Ia menyoroti tantangan utama Perumnas dalam menjaga keseimbangan antara fungsi sosial dan kekuatan bisnis.
“Perumnas punya beban menyediakan rumah terjangkau. Tapi juga harus kuat secara bisnis. Di situ perlu formulasi kebijakan yang tepat,” ungkap wakil rakyat dari Kabupaten Bogor tersebut.
Ia juga mendorong Perumnas mengacu pada praktik negara lain, termasuk Singapura, yang mampu menjalankan mandat sosial tanpa mengorbankan keberlanjutan usaha.
Menurutnya, dukungan terhadap Perumnas tidak cukup berhenti pada pembahasan PMN, tetapi perlu diarahkan untuk mendorong perubahan yang lebih mendasar.

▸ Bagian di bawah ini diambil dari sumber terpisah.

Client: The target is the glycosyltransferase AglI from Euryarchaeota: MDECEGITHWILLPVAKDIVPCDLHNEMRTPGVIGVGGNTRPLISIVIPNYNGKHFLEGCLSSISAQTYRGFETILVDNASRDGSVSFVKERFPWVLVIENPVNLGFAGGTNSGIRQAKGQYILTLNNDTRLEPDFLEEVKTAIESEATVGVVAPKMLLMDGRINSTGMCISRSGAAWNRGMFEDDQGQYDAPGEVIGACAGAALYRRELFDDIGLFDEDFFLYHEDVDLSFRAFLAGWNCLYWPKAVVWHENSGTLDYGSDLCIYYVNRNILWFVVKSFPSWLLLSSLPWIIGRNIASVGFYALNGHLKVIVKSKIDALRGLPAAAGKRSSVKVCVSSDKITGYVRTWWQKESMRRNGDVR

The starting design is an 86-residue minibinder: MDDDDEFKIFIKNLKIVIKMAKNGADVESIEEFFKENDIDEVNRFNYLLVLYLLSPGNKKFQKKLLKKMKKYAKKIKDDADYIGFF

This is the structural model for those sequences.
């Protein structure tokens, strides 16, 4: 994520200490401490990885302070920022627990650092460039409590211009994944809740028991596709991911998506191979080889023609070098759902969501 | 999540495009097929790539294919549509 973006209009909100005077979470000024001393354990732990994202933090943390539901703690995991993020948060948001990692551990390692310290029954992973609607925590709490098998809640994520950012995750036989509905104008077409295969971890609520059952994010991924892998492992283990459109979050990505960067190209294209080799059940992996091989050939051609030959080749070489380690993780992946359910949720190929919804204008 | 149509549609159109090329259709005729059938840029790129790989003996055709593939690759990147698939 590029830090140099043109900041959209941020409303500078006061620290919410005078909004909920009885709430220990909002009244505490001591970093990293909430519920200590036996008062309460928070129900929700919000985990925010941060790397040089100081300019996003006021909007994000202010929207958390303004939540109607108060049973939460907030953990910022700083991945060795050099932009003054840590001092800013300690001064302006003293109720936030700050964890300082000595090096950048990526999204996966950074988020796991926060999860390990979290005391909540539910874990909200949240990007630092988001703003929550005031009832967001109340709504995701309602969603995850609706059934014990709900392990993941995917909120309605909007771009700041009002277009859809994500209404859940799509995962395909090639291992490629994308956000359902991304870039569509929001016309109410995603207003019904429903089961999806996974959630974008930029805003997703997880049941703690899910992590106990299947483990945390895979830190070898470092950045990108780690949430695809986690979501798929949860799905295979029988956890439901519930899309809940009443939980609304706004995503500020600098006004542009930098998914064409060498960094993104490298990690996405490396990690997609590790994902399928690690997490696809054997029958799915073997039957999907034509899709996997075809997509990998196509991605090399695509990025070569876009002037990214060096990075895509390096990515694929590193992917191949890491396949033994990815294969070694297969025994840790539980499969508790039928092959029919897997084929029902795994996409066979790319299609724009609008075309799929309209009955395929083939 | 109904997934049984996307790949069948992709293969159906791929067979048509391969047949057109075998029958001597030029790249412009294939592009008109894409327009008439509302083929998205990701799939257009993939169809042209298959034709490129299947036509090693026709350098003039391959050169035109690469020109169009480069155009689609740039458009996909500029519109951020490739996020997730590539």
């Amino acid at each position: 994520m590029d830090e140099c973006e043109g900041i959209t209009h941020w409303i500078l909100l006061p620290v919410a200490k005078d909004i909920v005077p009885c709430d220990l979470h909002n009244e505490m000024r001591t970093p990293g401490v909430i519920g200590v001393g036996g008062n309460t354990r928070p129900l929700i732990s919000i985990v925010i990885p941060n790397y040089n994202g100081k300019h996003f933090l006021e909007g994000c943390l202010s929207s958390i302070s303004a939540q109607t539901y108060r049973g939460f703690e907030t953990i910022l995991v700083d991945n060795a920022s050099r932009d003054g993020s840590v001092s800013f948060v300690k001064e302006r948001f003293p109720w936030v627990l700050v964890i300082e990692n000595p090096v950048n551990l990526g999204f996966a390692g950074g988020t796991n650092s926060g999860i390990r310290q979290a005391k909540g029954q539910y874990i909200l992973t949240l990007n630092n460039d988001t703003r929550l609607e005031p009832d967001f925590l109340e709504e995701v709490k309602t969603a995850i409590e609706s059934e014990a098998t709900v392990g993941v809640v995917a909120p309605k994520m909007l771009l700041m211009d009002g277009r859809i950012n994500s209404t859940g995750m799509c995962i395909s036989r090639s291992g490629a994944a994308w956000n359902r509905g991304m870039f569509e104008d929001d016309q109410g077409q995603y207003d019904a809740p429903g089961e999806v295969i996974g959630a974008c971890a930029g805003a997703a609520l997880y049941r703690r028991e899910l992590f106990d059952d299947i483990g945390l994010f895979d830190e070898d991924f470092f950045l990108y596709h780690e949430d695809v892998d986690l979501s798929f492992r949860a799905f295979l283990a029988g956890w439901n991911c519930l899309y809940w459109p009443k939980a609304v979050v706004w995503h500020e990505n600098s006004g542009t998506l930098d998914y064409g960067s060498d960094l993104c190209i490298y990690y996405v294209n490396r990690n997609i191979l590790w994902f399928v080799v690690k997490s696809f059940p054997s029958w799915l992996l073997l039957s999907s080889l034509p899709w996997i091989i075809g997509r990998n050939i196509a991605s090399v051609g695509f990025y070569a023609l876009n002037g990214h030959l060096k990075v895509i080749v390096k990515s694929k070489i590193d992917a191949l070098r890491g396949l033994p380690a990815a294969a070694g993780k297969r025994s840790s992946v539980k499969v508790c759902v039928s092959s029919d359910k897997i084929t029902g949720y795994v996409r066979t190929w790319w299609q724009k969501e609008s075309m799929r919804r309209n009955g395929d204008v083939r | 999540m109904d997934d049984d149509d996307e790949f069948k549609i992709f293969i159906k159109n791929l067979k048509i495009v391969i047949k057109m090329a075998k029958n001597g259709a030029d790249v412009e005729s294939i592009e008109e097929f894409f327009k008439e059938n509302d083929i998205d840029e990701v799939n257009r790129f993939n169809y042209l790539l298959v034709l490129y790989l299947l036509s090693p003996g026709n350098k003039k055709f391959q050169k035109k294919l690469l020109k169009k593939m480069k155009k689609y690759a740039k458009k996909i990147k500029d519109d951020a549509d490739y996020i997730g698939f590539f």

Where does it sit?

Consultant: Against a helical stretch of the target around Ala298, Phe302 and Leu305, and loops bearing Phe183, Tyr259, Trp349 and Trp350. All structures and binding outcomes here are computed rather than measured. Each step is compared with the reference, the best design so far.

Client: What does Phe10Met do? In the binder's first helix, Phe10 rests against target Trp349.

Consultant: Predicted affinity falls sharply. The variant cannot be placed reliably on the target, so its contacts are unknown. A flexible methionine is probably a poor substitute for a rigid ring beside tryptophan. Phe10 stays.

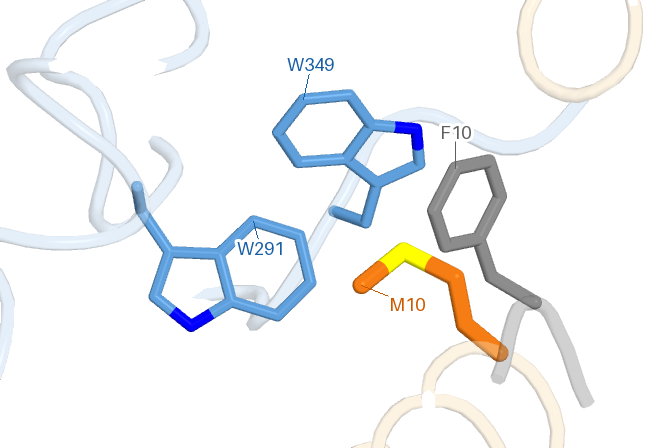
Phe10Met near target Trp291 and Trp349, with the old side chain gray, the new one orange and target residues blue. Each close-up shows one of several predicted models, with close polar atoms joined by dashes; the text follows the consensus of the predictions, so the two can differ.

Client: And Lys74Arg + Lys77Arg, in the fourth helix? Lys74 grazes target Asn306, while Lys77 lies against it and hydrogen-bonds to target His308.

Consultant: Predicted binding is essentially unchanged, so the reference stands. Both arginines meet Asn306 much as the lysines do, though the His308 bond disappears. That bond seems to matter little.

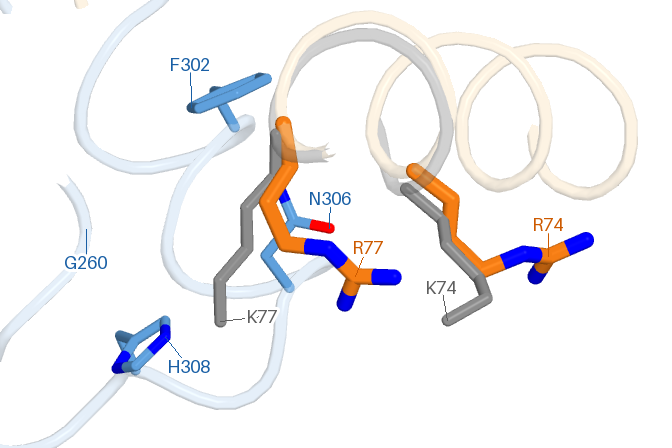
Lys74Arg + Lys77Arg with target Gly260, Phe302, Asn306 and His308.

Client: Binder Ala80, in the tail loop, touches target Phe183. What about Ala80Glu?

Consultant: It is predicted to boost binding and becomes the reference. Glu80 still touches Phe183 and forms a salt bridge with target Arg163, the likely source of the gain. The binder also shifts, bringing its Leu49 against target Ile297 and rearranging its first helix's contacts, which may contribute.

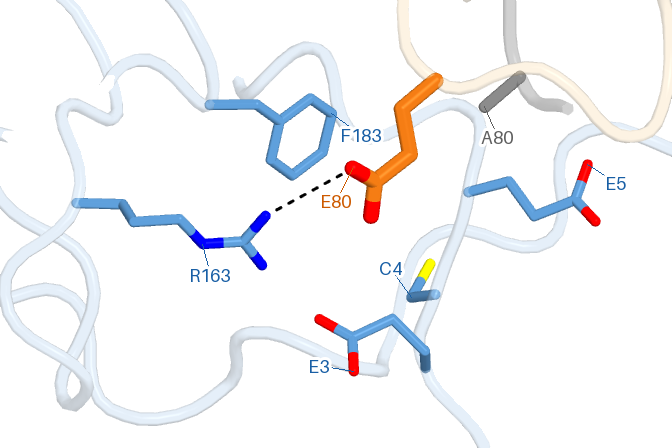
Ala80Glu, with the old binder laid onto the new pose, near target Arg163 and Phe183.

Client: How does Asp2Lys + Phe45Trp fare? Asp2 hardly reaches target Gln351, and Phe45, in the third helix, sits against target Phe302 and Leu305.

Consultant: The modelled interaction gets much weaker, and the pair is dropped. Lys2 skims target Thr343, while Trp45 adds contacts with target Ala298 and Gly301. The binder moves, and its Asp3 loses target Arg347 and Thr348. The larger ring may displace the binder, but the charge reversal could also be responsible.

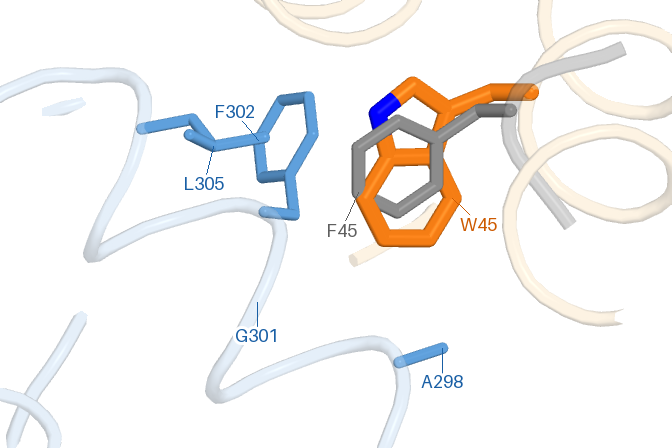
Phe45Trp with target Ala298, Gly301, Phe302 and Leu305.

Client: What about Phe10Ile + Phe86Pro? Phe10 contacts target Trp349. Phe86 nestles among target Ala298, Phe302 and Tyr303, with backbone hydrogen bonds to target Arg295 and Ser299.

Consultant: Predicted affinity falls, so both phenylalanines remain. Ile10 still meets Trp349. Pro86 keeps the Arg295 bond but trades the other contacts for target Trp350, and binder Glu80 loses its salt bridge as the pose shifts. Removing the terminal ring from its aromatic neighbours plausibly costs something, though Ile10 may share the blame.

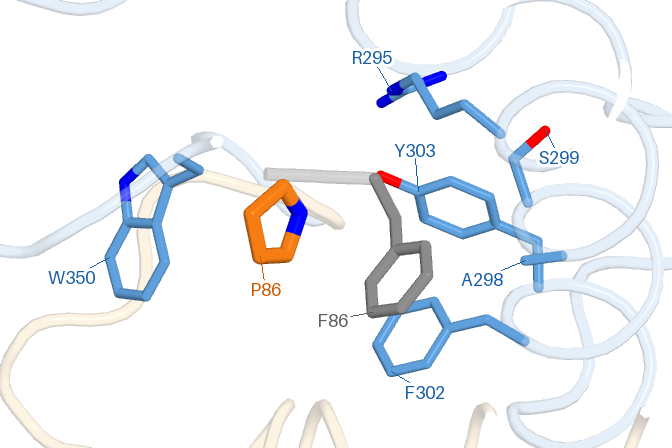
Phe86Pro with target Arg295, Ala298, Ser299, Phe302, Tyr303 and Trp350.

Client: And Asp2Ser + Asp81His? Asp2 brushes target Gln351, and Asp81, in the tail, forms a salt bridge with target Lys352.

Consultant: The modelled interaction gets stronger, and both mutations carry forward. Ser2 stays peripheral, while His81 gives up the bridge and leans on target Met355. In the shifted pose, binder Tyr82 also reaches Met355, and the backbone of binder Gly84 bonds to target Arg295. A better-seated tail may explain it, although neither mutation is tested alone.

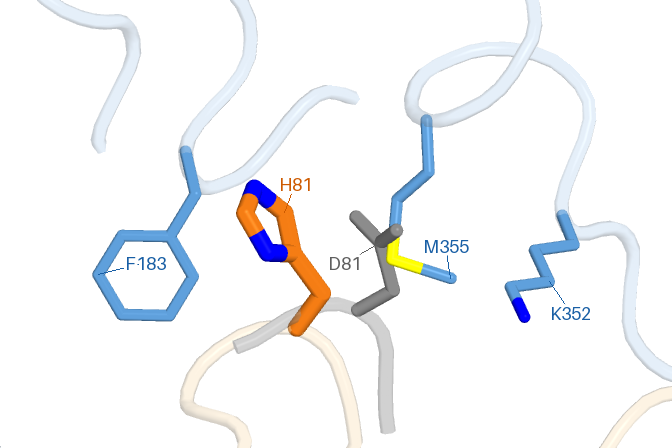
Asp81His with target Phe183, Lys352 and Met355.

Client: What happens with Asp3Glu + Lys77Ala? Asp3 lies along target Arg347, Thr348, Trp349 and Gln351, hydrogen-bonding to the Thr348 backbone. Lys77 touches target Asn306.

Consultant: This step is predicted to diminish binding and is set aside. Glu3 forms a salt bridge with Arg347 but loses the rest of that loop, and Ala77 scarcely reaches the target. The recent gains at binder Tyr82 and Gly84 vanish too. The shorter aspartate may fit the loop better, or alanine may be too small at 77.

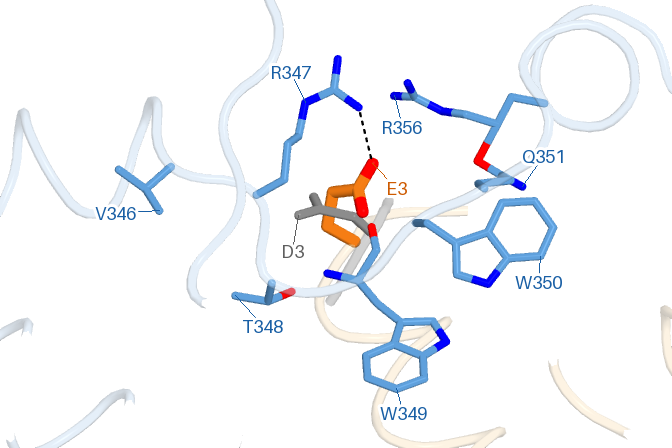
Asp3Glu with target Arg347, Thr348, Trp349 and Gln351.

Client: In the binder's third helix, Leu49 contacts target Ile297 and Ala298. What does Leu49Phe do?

“Kalau nilai perusahaan dibenahi, kebiasaan buruk bisa ditinggalkan. Dari situ Perumnas bisa tumbuh sehat tanpa meninggalkan tugasnya melayani masyarakat,” tegas politikus NasDem ini.
Ia juga mengingatkan temuan persoalan teknis, termasuk restatement keuangan, perlu menjadi bahan evaluasi serius dalam proses pembenahan internal perusahaan.